For defenders, this is not just a ChromaDB story. It is a warning that any AI component allowed to dynamically fetch and execute external model code deserves the same scrutiny you would give an internet-facing admin service.
Frequently Asked Questions
What is CVE-2026-45829?
CVE-2026-45829 is a critical pre-auth remote code execution issue in the Python FastAPI version of ChromaDB. It lets an attacker trigger model loading before authentication is enforced.
Is every ChromaDB deployment affected?
No. Public reporting says the Python FastAPI server is the affected path. HiddenLayer says the Rust-based deployment path is not affected.

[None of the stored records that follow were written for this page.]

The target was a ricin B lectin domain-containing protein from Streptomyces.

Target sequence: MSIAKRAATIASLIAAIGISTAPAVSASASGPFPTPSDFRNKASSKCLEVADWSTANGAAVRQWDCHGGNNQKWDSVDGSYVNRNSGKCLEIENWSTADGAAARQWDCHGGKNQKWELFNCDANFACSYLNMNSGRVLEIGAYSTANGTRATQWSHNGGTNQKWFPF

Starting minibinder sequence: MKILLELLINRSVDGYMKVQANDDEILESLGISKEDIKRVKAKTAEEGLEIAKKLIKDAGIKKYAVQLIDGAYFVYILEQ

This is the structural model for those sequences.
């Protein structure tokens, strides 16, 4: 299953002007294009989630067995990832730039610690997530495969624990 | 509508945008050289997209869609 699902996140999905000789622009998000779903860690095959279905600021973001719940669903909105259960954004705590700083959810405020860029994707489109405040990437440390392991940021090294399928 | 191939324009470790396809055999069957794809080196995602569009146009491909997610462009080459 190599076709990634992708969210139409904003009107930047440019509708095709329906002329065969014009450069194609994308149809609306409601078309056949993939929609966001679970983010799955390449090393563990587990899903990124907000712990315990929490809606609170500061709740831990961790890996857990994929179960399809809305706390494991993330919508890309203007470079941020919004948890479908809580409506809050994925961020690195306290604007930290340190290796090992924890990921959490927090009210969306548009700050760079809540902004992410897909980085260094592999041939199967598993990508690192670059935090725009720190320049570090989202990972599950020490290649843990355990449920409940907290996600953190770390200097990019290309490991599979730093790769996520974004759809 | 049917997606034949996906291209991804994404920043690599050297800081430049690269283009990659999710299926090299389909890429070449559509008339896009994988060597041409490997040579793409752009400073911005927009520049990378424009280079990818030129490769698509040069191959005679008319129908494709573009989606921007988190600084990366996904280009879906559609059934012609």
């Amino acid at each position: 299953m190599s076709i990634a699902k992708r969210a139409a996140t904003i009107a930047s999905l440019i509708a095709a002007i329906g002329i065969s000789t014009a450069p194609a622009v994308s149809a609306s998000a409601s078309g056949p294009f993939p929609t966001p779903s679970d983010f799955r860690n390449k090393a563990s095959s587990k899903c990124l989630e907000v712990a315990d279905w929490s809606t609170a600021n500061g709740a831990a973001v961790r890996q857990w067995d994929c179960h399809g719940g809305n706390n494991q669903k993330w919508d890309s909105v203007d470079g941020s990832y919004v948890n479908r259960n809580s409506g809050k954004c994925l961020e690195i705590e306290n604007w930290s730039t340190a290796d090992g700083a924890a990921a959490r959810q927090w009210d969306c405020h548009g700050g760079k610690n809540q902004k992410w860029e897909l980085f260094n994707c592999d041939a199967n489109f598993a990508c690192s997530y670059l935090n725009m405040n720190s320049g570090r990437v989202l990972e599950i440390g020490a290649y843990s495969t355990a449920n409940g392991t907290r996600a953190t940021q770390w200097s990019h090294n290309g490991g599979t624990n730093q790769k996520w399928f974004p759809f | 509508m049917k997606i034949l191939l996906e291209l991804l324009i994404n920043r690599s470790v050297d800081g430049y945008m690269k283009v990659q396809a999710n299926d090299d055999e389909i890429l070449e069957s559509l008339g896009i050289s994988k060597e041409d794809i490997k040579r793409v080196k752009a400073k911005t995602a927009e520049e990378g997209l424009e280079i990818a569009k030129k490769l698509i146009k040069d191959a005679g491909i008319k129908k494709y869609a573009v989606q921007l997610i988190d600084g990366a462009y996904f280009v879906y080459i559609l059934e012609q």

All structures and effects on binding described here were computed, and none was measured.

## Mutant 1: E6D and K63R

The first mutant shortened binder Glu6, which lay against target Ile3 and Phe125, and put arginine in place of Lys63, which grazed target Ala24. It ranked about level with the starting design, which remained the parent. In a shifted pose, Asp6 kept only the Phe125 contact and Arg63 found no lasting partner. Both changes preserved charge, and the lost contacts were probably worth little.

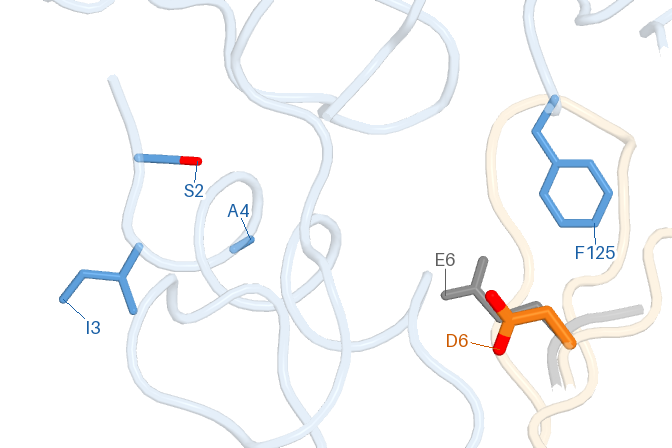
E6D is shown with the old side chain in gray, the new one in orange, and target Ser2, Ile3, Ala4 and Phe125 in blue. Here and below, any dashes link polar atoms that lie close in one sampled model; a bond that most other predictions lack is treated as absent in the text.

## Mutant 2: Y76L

Is there a confirmed patch?
Not clearly from the public materials reviewed for this post. HiddenLayer reported the issue as unpatched in 1.5.8, and public 1.5.9 release notes did not clearly confirm a fix. Defenders should verify directly before assuming exposure is closed.
What should teams do first?
Remove public exposure, restrict access to trusted callers, review model loading behavior, and rotate secrets if compromise is suspected.